South Korean streamer and YouTuber (1978–2025)

Na Dong-hyun (나동현; 31 October 1978 – 6 September 2025), widely known as his online alias Great Library and BuzzBean11, was a South Korean streamer and YouTuber. Best known for his gaming videos, he was one of South Korea's "first-generation" streamers, and has been credited with popularizing online livestreaming in his home country. His popularity on YouTube gained him 1.4 million subscribers and 1.5 billion views.

==Life and career==
Na Dong-hyun was born on 31 October 1978 in Yongsan District, Seoul, South Korea. According to his interviews with the Kyunghyang Shinmun and the MBC, Na was born in a financially struggling household. Likewise, he never enrolled in a university, and found a job in the IT sector, working under Etoos, an online education platform developer, and SK Communications. Na later recalled that his experiences as a manager for a media task force greatly influenced him to pursue a career as a freelancing streamer.

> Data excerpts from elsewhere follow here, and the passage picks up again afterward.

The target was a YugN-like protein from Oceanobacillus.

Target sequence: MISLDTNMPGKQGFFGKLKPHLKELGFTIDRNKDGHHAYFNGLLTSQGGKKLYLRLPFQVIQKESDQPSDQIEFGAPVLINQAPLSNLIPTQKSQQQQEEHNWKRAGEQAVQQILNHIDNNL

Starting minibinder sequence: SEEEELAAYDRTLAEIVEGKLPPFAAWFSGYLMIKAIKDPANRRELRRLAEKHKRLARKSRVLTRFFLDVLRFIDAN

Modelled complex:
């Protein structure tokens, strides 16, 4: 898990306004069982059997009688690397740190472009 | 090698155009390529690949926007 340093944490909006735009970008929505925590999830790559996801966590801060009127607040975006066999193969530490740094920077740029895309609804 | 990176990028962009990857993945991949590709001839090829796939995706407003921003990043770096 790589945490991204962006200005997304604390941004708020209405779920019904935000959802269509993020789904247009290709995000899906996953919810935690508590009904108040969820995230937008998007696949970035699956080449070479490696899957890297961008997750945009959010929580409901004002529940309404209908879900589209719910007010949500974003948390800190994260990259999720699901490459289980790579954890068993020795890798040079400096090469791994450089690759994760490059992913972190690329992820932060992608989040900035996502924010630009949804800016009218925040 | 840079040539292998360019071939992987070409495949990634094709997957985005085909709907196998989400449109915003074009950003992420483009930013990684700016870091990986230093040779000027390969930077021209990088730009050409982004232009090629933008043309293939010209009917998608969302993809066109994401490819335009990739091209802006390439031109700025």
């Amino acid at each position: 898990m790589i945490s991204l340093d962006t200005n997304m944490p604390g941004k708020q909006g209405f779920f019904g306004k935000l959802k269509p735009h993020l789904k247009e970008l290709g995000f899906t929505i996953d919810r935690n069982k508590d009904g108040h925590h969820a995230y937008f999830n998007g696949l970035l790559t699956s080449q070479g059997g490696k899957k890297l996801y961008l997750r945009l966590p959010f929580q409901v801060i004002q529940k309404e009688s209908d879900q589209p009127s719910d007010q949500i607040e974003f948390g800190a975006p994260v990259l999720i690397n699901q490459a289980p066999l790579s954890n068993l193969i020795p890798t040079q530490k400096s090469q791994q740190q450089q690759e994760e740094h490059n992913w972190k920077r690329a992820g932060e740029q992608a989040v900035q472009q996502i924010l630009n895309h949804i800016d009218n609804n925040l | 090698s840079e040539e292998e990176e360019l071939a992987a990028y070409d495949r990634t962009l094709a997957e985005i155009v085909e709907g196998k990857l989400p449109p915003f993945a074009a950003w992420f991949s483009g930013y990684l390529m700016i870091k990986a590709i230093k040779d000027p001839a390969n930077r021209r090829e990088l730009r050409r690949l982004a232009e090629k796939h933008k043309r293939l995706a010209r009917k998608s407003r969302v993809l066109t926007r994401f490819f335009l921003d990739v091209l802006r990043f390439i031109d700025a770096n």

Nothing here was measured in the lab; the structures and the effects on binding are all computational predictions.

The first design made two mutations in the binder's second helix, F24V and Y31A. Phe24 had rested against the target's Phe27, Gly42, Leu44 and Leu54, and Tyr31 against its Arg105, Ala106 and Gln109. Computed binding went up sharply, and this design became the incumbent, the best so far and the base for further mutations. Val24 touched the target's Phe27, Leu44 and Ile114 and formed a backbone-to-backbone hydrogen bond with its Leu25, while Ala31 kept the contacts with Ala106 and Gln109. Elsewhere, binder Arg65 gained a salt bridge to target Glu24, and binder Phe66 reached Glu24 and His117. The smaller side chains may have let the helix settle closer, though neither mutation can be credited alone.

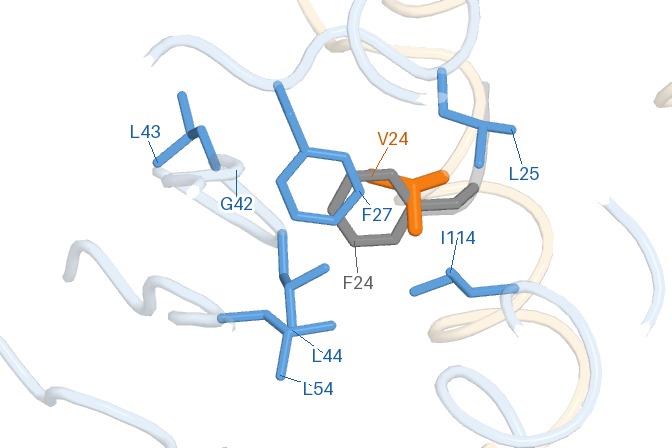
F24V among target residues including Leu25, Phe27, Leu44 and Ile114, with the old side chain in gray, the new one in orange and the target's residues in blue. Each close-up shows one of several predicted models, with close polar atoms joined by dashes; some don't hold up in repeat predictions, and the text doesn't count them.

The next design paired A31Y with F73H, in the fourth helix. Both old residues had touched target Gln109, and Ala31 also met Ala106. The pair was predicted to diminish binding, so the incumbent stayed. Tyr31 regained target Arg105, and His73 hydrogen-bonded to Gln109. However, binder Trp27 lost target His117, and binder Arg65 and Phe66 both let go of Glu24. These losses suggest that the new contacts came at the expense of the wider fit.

Na began his broadcasting career as an amateur music channel host in SayClub, a South Korean online chat website, in 2002. After retiring from SK Communications in 2009, Na began streaming on Daum tvPot in 2010, later switching platforms to AfreecaTV the following year. His livestreams mostly consisted of playthroughs of various video games, including Amnesia: The Dark Descent, Princess Maker 2, and Sid Meier's Civilization V. His online alias, Great Library, was named in reference to the Great Library of Alexandria, which appears as an in-game structure in Civilization V.

In 2010, Na created his YouTube account and uploaded his first video, surpassing 1 million subscribers by July 2015. He began streaming on YouTube in 2016.

On November 23, 2016, Na was appointed as a member of the Internet Culture Policy Advisory Committee by the Korea Communications Commission. In 2018, he was awarded the Best Male Newcomer Award in Entertainment at the Korea Culture and Entertainment Awards.

== Death ==
Na was found dead at his home in Gwangjin District, Seoul, on 6 September 2025, at the age of 46, merely two days after his last stream. His body was discovered by firefighters and police who were dispatched after receiving a report from an acquaintance that he had not shown up for an appointment and was not responding to their calls. No suicide notes or signs of break-ins at his home were reported. His ex-wife, Lee Chae-won, reported that the cause of his death was a cerebral hemorrhage.

Numerous fans and fellow streamers expressed their condolences over Na's death. The Chosun Ilbo described him as a "symbolic figure" in the "age of personal media" and a "pioneer of personal broadcasting". The Kyunghyang Shinmun credited him with popularizing online video game livestreaming in South Korea and developing a viable single-person streaming business model based on family-friendly content and corporate sponsors.